Her product is a compression sleeve to be worn by female volleyball players, with room for ice or heat packs. To win the chamber competition, Yang had to pitch her idea to local business leaders, explaining the costs, the benefits, the production and marketing, of her proposed product. She calculated the number of participants in volleyball, times the number of tournaments in the region, to find a market for her product.
"We want to sell them for $15," Yang told an audience Wednesday night at the Beaverton City Library. "Of course, that's for one sleeve."
When asked, why start with girls volleyball, Yang said the product could be expanded to include lacrosse and track athletes as well. "And eventually, boys."
Beyond Yang, this year's crop of CEOs include:
• Ilyas Malik, seventh grade, International School of Beaverton, whose product is a gummy candy made of ingredients that are acceptable within Muslim culture. His father, Amer Malik, said his son created the entire concept with the help of his little brother.
• Suhani Koppolu, sixth-grade at Highland Park Middle School, who created a plan to let kids design their own T-shirts at parties. Her company has a "Facebook presence, but we'll be creating a website," she said.
• Amy Browning, seventh-grade, Meadow Park Middle School, who wants to create summer camps at schools with a theme of science, technology, arts and math. She's already met with officials from the Beaverton School District to talk about venues.
• Jackie Zhang, 10th grade, Sunset High School, who wants to sell two flavors of tea. "Our company is looking for an elite clientele," she told the investors with confidence.
• Victor Li, sixth grade, Stoller Middle School, who wants to import jewelry from China, and to sell them in nail and hair salons. Why there? "Women and girls go to salons — a lot!"
• Katie Lee, ninth grade, Southridge High School, who is creating kits that allow people to reuse their old coffee grounds to make candles. Portland is the third-most-caffeinated city in America, she explained, and people here already recycle a lot. Her idea blends these two cultural phenomena.

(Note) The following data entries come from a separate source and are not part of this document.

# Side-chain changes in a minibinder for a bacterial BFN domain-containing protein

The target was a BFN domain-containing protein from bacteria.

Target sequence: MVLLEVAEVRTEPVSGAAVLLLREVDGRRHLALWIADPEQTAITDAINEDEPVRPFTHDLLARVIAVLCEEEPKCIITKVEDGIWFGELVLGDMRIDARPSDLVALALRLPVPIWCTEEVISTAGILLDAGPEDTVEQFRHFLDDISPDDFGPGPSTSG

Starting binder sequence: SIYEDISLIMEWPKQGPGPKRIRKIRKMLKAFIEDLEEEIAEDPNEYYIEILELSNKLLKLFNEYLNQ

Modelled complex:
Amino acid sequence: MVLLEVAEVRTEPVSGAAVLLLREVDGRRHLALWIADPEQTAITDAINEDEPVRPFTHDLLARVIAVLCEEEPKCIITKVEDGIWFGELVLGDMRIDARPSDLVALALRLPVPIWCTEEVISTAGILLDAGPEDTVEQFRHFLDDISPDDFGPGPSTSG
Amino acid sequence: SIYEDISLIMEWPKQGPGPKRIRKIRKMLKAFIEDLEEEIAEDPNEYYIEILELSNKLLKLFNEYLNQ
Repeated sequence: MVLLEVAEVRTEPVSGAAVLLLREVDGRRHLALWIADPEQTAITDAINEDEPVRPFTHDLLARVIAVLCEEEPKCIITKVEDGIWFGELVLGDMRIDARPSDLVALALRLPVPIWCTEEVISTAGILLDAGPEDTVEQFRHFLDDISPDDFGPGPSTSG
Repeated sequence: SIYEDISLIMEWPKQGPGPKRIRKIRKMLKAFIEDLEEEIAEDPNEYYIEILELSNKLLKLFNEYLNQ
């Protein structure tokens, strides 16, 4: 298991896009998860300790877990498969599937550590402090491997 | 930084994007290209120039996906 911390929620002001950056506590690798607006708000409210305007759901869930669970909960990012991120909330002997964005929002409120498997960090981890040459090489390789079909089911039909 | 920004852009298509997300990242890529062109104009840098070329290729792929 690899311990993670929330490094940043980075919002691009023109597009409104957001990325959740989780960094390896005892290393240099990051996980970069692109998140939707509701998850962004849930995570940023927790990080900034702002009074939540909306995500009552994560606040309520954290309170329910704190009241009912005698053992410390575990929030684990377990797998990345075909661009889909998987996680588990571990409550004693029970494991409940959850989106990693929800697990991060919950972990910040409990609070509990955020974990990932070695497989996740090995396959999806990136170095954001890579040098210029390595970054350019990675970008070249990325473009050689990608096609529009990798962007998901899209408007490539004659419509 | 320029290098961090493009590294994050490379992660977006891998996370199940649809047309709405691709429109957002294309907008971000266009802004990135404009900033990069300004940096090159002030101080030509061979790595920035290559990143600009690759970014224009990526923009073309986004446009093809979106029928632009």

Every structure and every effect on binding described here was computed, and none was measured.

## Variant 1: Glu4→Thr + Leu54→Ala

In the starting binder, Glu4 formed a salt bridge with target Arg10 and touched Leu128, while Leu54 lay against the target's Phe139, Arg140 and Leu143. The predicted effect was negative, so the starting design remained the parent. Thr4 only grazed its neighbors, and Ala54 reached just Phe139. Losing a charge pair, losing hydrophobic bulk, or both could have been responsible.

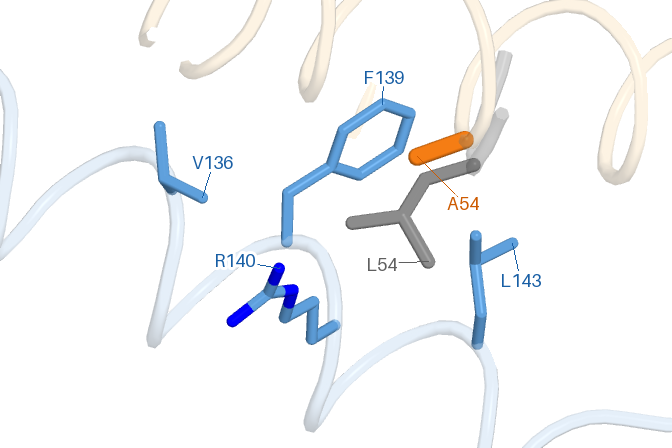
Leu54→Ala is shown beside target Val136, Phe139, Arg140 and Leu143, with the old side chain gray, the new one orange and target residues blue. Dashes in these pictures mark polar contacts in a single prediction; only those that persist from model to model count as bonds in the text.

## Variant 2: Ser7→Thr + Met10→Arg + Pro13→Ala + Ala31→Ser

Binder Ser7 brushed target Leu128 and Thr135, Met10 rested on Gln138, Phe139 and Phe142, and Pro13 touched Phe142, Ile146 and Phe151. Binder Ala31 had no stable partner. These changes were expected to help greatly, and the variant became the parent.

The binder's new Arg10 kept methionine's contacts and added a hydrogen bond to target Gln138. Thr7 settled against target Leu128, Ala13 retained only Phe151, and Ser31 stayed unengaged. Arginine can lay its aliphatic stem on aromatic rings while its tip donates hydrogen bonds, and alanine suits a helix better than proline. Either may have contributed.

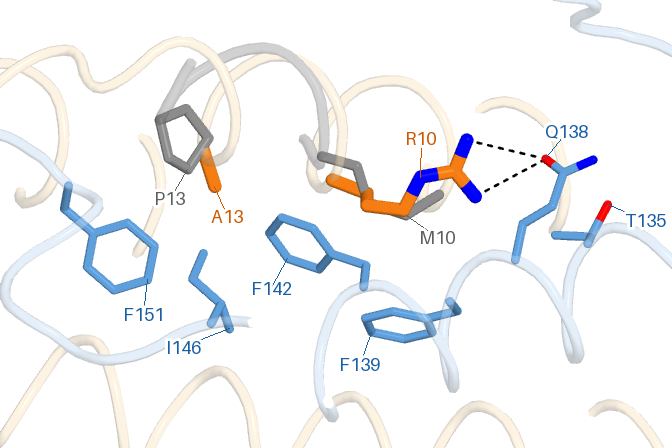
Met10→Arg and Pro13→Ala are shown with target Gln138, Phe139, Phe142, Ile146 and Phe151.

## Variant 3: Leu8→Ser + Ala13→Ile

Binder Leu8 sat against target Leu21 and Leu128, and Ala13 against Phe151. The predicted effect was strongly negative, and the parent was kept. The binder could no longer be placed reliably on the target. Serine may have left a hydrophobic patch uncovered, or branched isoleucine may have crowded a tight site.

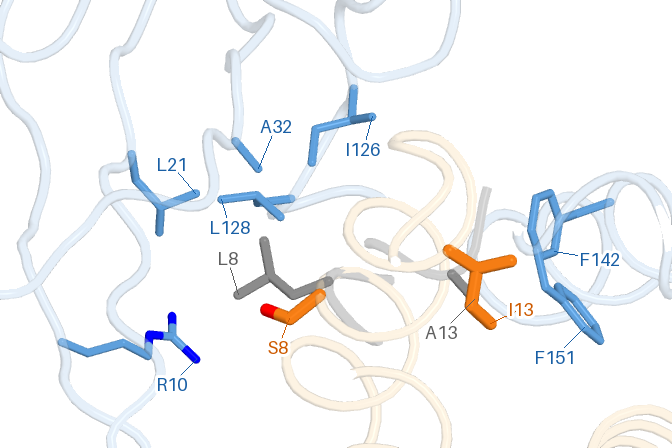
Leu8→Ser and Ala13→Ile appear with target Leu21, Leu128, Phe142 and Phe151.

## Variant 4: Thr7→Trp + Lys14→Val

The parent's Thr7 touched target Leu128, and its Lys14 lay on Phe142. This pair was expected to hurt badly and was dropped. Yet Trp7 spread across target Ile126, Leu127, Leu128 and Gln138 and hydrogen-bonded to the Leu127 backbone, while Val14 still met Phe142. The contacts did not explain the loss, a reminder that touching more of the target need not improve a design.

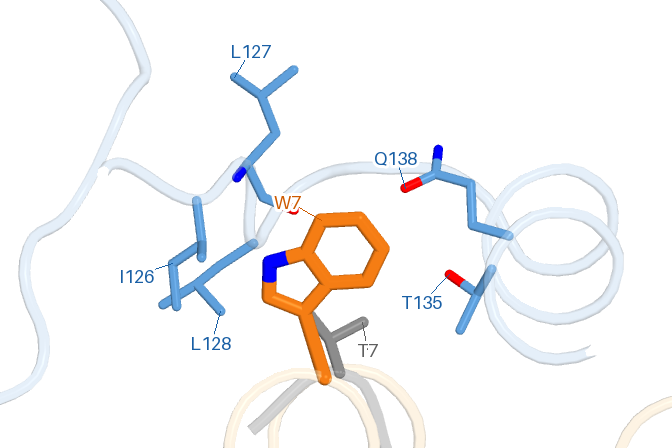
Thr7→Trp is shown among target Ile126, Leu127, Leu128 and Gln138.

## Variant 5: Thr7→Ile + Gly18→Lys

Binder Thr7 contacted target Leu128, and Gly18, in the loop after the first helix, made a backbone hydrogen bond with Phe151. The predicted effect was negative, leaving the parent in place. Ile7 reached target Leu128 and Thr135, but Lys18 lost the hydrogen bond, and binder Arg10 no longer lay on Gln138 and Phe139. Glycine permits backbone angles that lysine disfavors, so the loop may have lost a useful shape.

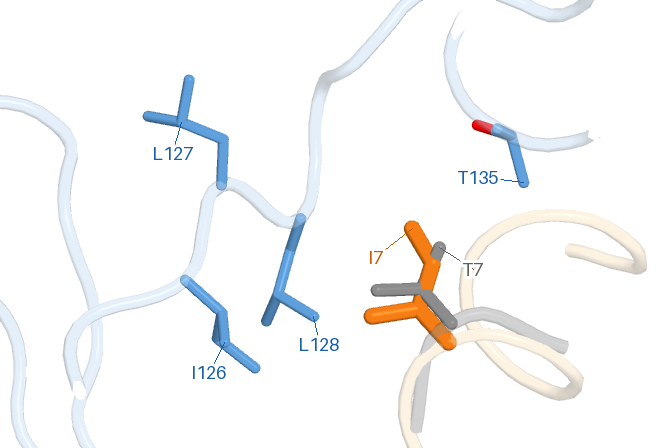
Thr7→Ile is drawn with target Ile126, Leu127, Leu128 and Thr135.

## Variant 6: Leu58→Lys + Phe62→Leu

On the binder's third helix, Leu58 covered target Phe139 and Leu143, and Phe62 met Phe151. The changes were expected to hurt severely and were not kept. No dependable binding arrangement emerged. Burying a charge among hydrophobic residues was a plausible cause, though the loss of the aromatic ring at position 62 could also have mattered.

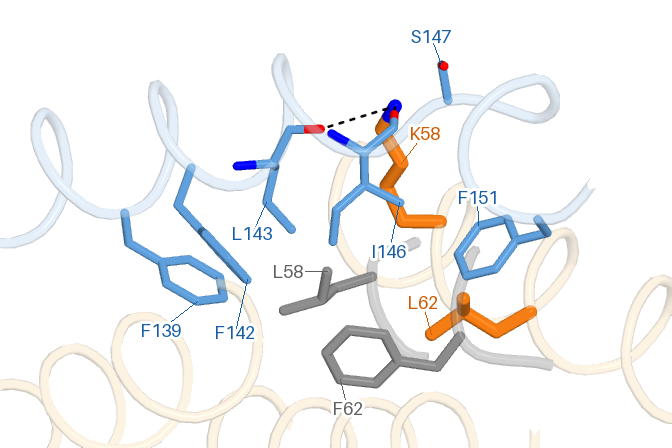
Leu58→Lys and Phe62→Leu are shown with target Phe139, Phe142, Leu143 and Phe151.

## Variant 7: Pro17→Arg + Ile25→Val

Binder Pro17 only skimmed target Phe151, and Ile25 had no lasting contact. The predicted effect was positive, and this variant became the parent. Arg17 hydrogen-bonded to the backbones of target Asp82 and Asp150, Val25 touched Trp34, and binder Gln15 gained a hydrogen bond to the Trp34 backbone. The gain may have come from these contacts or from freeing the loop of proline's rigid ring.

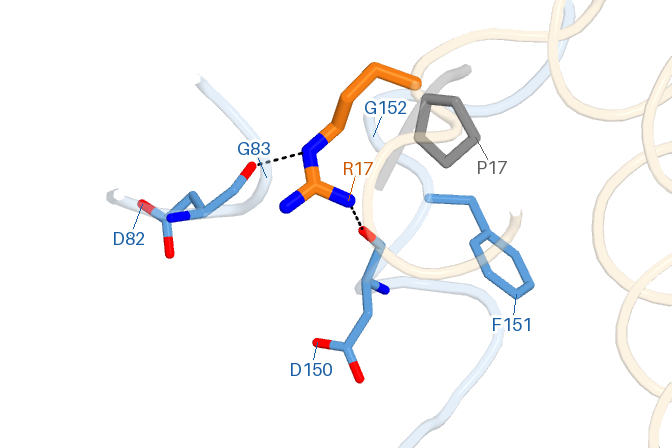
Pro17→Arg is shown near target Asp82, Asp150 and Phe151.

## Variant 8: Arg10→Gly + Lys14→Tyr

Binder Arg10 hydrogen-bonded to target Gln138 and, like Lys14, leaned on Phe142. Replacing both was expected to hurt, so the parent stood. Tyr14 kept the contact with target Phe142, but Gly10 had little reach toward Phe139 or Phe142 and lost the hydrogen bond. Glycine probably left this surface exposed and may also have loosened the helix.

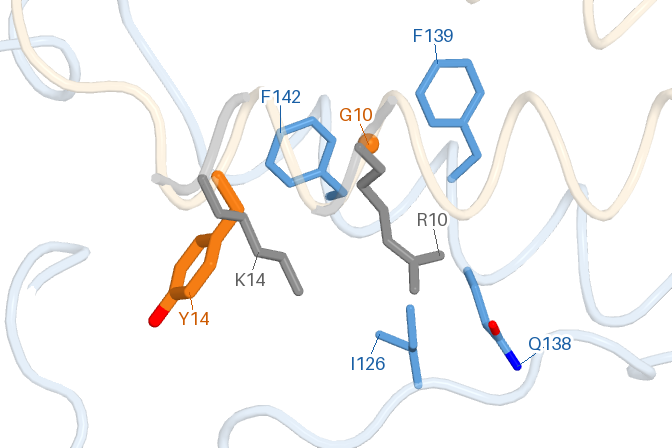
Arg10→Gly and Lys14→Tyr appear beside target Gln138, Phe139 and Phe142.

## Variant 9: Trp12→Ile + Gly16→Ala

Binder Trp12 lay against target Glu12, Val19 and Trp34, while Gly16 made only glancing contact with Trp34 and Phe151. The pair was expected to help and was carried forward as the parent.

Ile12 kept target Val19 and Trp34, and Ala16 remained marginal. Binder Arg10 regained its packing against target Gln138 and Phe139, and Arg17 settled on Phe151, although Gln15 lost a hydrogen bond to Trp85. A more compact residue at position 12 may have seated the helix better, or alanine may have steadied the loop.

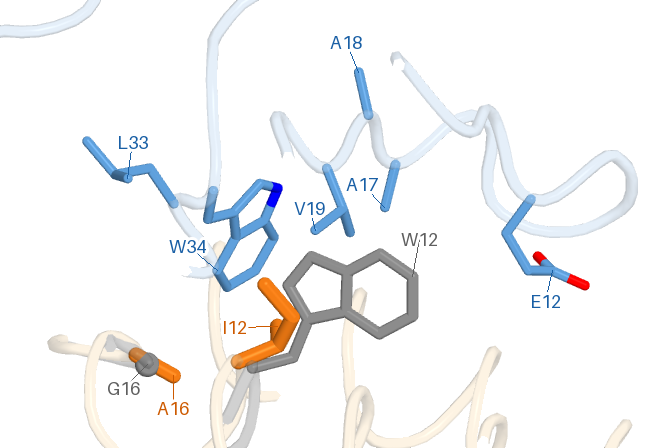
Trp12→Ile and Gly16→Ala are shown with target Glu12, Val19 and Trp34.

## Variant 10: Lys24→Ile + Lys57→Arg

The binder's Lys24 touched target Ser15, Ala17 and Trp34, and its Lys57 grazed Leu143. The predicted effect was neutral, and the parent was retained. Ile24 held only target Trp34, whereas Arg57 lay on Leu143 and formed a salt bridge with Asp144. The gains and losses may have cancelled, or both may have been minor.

• Cole Babin, 10th grade, International School of Beaverton, who's a fan of small, independent films rather than studio-centric mega-hits. He wants to create a website where people can upload their indie films — both finished and those in progress — for others to watch and review.
• Jeffrey Lin, ninth grade, Valley Catholic School, whose company will create bathing caps for dogs so their ears don't get wet, and infected, when they're bathed. The profits go to rescuing dogs in Asia, who often are condemned to the dog-meat industry.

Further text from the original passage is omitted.